They had become different after the war. Without the threat of impending death at the hands of a madman (gleefully predicted by Sybil Trelawney, the old hag) she had come to realize just how much.

During their school years they had bonded. After all, no matter how strange and different she may have felt, something about being rescued from a smelly, disgusting mountain troll had appealed to an inner princess she didn't realize she possessed. *heh* Who would have ever thought she would feel like the damsel in distress waiting at the top of a tower?

Still, between insane reptilian madmen, giant spiders, mountains trolls, giants, dementors, snakes, rats and death spells (Oh My!), they didn't have time to really realize how different they were. Adversity drew them together, it made them into the people they were today. Maybe she should have gotten some clue earlier, when they reacted so differently to the same stimuli. Questionable broom shows up in the morning post-do you get it checked for malicious spells or do you jump on it and go zooming into the air? Questionable books shows up containing spells which can slice through someone's flesh with no more than the wave of a wand? Wave that wand and see what happens or investigate the book's provenance?

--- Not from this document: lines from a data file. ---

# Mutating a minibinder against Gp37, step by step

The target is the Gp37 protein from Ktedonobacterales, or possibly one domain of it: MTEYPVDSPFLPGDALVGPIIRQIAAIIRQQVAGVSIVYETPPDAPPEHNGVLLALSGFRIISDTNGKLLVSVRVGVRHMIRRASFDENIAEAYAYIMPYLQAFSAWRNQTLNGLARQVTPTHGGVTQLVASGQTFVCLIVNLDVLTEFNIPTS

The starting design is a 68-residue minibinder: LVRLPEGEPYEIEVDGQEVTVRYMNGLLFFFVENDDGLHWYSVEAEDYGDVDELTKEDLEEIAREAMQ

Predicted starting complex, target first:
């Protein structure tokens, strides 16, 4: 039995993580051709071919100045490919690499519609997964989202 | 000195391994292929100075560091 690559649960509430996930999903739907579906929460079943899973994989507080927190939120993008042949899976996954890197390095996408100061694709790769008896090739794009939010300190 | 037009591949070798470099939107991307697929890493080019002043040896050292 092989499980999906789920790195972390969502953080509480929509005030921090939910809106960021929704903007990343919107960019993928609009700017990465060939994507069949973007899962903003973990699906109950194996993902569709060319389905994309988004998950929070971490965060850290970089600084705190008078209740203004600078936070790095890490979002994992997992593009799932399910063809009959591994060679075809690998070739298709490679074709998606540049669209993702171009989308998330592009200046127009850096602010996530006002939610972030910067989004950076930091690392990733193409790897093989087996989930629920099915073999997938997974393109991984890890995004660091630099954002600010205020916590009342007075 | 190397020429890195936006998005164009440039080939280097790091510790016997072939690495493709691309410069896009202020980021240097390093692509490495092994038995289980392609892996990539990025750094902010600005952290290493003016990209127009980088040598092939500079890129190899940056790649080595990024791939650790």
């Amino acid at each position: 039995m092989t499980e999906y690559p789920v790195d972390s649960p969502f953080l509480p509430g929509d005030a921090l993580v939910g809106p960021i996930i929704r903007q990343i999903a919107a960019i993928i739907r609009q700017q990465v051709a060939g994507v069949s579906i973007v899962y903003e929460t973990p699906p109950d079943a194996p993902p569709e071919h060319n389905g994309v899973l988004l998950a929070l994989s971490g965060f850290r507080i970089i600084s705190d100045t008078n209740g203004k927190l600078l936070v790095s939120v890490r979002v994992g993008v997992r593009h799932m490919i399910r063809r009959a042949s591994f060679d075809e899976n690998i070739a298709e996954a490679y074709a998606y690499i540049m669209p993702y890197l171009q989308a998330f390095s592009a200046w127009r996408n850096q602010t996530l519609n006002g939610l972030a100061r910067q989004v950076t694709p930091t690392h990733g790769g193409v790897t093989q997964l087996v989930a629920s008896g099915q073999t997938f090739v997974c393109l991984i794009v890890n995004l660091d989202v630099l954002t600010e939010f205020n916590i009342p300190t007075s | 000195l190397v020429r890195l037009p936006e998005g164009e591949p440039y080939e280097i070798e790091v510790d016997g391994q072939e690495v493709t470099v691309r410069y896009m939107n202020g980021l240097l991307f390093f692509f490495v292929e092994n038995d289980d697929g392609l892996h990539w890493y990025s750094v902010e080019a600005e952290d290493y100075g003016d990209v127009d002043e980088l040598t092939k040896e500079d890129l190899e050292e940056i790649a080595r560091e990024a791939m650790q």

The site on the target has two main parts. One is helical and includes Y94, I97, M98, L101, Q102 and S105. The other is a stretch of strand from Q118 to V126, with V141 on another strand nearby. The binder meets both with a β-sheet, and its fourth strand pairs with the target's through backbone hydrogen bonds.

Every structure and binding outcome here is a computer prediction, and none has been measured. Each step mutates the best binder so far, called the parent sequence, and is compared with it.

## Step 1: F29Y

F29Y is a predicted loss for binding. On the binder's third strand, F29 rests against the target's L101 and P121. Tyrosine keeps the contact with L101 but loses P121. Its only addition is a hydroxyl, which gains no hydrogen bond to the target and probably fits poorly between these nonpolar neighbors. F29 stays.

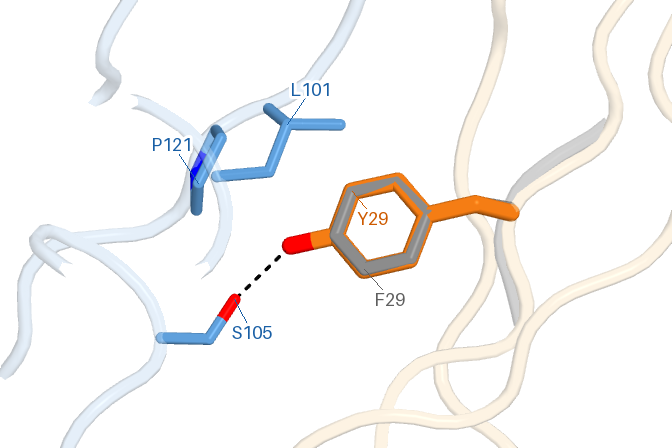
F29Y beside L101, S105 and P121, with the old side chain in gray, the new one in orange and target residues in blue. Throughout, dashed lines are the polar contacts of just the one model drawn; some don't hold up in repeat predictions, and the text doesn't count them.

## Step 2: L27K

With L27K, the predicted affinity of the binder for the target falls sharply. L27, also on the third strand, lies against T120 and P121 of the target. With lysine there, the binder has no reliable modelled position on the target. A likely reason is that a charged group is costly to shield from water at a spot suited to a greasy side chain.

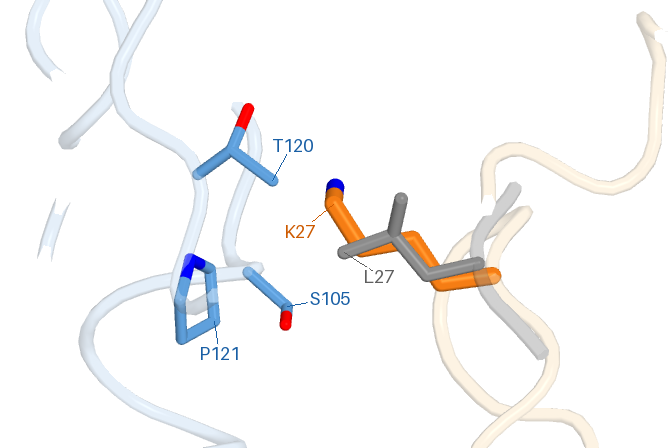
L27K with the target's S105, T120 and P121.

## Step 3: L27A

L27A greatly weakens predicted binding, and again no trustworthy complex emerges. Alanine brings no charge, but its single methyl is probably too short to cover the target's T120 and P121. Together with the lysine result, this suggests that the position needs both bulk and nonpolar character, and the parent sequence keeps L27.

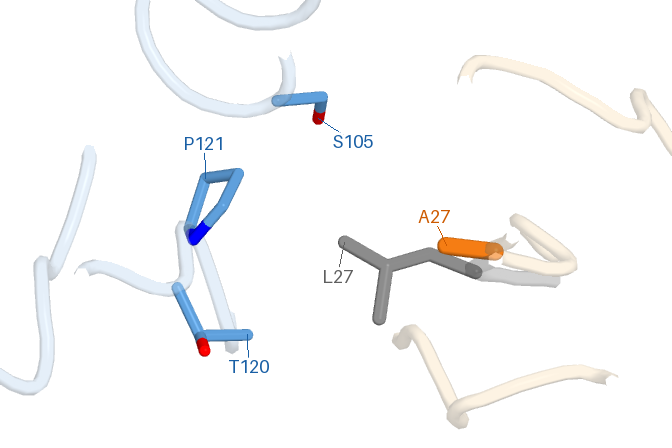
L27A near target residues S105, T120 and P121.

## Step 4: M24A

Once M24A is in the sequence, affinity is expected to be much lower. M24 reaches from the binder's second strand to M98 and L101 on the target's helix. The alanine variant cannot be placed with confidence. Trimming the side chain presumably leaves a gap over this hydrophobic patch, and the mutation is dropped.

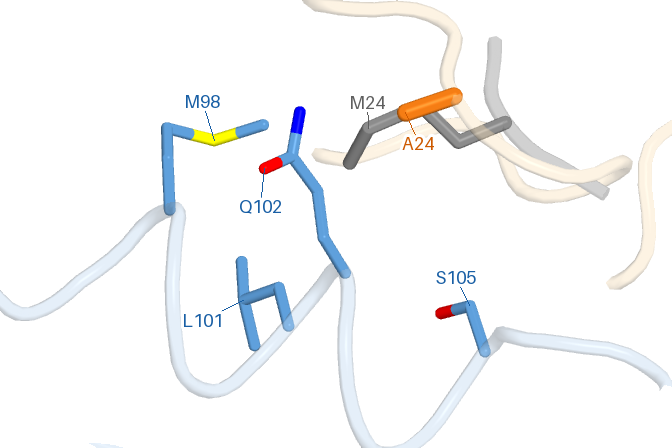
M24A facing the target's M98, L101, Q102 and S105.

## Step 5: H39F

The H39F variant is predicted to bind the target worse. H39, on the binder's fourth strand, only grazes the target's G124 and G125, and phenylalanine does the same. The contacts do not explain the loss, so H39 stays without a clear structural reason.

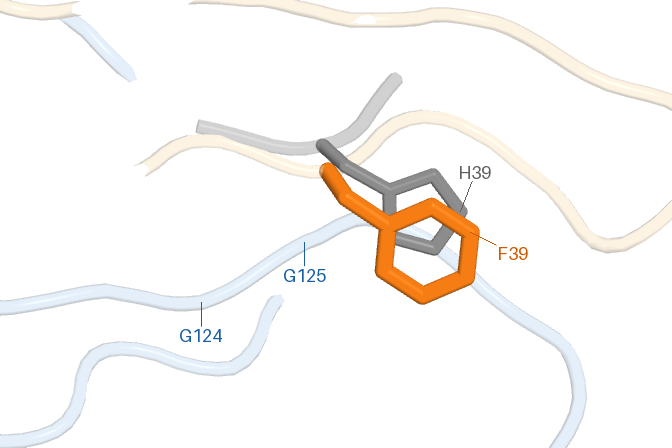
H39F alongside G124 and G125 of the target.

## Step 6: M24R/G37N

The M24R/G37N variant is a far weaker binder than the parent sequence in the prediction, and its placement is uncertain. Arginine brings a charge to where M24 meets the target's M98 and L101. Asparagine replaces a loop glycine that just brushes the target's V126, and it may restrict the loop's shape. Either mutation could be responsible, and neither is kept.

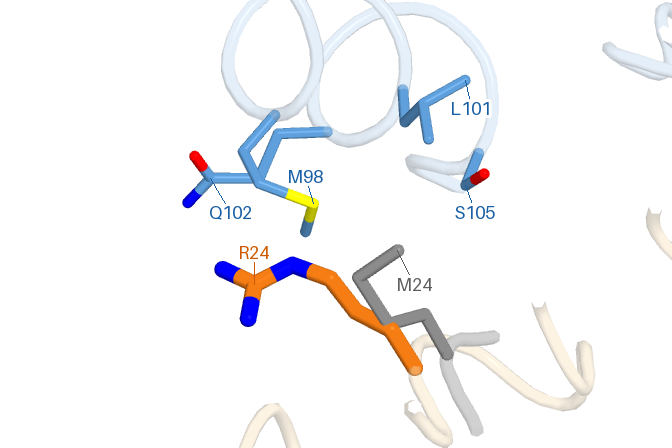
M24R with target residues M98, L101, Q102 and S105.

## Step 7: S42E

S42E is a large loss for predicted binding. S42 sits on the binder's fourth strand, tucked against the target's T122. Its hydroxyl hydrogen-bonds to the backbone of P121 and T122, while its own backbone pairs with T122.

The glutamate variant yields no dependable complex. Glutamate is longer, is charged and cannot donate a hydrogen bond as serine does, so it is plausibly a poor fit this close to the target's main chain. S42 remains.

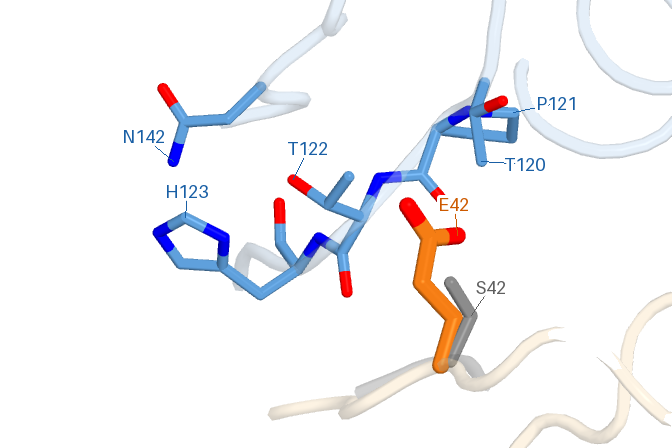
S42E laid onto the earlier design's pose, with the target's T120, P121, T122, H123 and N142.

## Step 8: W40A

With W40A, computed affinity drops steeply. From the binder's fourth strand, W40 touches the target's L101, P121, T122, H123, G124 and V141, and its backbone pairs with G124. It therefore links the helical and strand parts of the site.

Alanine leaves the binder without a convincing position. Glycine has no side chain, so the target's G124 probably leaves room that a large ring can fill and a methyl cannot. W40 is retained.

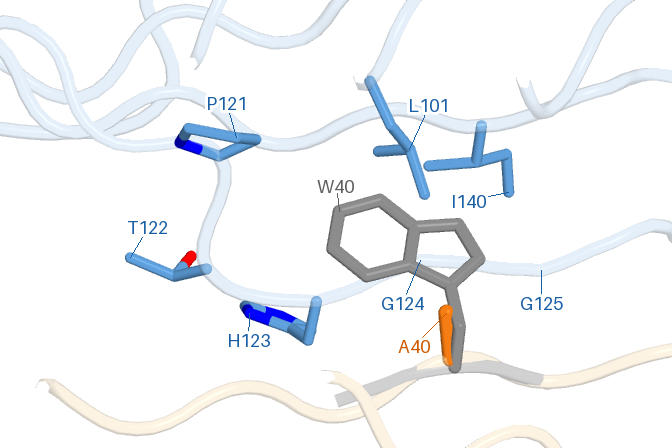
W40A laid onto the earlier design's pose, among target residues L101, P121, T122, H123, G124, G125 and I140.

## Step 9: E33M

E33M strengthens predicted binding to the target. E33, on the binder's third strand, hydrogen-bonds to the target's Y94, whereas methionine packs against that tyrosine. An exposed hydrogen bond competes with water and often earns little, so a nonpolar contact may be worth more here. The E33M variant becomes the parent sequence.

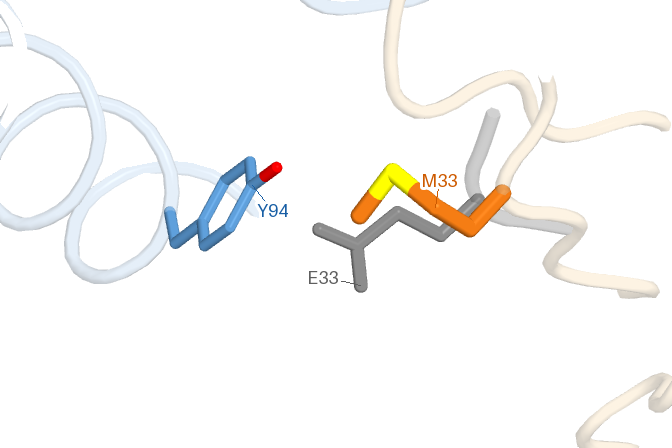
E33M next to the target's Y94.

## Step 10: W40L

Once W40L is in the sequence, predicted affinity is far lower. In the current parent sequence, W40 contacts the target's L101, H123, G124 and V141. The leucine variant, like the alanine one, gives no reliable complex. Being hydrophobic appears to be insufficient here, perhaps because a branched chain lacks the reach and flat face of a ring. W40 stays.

Once their ultimate goal was removed, they had focused on more mundane goals. Grow up, get a job, get married, have children, lather, rinse, repeat. She realized, once the furor had died down, that she liked being different. She had long ago accepted that she just wasn't like your average person. Hell, she wasn't like your average wizard. Spend enough time alone at the lunch table or having to stop in the middle of conversation because people are looking at you as though you've gone crazy and well, you have to either learn to accept yourself or go mad.

Harry, however, had had the opposite reaction. He had spent so many years being the center of attention, unwilling or not, that he spent all his time after the war desperately trying to fit in. Anything to not mark him as the one who slew the Dark Lord, the one with the too big clothes who lives under the stairs. He had made normal into an art. Find a surrogate family? Check. Meet the perfect girl of your dreams? Check. Having her be part of said surrogate family? Bonus points. It was the wizard equivalent of marrying your high school sweetheart. Hell, Ginny had been in love with Harry since she was a child blushing and spying on him from the far end of the dinner table.

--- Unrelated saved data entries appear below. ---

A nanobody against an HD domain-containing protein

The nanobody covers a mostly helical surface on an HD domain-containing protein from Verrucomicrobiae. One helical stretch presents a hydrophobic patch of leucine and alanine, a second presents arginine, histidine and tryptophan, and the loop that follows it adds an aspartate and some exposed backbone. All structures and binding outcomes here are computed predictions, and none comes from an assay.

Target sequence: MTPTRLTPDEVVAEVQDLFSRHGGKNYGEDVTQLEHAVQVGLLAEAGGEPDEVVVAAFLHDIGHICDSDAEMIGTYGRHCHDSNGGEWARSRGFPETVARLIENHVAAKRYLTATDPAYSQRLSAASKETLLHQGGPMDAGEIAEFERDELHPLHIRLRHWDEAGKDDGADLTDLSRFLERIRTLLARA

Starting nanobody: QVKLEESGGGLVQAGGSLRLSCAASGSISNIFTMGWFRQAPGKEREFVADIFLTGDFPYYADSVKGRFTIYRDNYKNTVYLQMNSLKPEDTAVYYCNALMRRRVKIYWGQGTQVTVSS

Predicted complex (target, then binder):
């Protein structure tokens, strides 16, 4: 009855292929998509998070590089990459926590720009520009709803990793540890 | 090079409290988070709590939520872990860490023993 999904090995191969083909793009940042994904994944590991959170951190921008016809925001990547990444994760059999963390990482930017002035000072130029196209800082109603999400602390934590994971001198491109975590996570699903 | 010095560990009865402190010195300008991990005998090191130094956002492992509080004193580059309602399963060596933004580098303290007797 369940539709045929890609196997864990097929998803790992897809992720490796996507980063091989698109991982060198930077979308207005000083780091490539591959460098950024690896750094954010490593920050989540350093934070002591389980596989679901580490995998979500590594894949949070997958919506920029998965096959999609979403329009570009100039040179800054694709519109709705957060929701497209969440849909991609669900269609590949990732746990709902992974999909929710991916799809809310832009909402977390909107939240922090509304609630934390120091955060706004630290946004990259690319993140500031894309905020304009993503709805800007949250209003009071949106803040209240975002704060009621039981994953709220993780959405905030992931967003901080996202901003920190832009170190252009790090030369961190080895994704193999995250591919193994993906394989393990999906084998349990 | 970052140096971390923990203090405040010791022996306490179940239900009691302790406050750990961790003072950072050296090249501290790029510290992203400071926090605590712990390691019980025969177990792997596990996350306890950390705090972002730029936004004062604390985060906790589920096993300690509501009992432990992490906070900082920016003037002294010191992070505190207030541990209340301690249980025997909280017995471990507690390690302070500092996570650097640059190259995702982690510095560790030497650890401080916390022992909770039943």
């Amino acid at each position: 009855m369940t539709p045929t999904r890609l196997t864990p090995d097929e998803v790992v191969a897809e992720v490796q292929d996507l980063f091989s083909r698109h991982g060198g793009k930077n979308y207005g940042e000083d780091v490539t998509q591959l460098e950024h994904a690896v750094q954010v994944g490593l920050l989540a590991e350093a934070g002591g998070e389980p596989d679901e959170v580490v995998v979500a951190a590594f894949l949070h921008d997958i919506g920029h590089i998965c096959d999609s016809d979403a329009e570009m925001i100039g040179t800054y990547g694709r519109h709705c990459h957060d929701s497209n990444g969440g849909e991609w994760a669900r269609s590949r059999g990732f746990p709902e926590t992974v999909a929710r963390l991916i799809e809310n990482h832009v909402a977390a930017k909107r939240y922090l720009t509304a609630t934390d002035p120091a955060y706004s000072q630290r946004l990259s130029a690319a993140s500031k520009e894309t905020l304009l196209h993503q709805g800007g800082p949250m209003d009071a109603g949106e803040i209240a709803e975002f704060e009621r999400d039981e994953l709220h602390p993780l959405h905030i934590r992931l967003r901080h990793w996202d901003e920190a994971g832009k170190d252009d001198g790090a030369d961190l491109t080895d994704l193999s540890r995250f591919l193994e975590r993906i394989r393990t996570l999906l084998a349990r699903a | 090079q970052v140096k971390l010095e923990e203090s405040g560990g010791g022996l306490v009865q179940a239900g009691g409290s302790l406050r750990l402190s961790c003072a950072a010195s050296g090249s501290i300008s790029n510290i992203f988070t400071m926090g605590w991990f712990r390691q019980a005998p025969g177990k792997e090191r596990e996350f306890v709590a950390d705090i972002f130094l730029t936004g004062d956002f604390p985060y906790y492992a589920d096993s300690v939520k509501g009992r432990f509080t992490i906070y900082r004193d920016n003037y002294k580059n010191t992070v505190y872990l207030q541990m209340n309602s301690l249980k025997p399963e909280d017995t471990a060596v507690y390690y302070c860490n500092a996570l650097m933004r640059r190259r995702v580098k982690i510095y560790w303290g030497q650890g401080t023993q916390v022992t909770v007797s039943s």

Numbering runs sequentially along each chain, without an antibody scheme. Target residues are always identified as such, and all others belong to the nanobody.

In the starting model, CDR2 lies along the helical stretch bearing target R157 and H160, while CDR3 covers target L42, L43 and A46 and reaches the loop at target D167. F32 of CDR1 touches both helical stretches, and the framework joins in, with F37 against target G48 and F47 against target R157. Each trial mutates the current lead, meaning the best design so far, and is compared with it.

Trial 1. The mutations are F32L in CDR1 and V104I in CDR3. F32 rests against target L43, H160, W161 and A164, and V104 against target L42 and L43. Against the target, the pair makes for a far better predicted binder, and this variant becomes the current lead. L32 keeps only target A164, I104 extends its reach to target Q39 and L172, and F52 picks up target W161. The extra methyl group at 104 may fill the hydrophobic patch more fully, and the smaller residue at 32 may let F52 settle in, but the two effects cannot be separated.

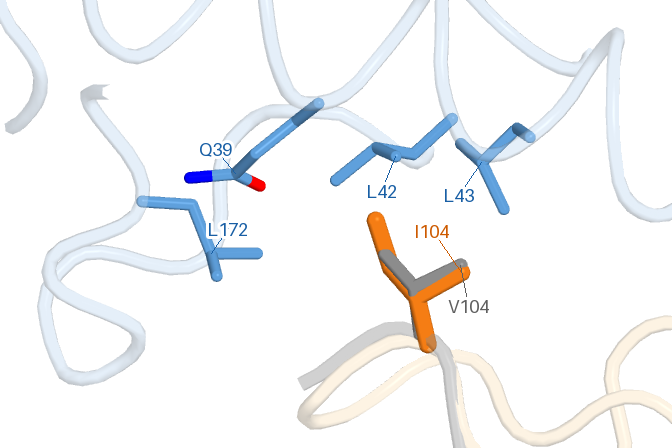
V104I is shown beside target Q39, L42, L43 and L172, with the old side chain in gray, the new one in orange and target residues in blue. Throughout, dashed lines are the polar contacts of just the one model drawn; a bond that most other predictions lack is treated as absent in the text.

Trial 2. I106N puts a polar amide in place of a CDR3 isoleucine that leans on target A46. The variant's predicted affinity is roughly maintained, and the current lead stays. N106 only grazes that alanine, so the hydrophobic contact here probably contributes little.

This was not to say she was criticizing his choices. She understood, intellectually at least, how a life like his could drive you to extremes of conformity. Still, for her, it rang…untrue. She had had more than her share of the media attention (one article by Rita Skeeter was enough to do that to anyone, much less entire special issues of the Prophet) but melting into the background just wasn't an option. Nor did she think these ideological differences would be enough to kill a friendship that had been through death and beyond.

At least, she had thought so. But eventually they had begun to drift. Between the little "everydays" of work and errands and things, they rarely had time to meet anymore. When they did see each other it tended to be at Weasley family events; birthdays, christenings, weddings. Each of which became a nightmare for her as seemed to have made it her personal mission to help her "settle down". Originally everyone had just laughed off her attempts, even Harry. But lately…he had joined in. Not just silently chuckling or absently nodding his head but vocally agreeing with Molly. At the last major event, Charlie's birthday, he had even gone so far as to corner her over the punch bowl and not so subtly extol the virtues of the settled life. What the hell had he been thinking?

It was the kind of move she never would have expected from him. It had practically been a lecture on the virtues of stability. After her initial burst of anger, she just found the memory sad. The thought that they could drift so far and change so much was almost frightening. At this point she really did know what to do, other than try to get some sleep and hope for a resolution or a spark tomorrow.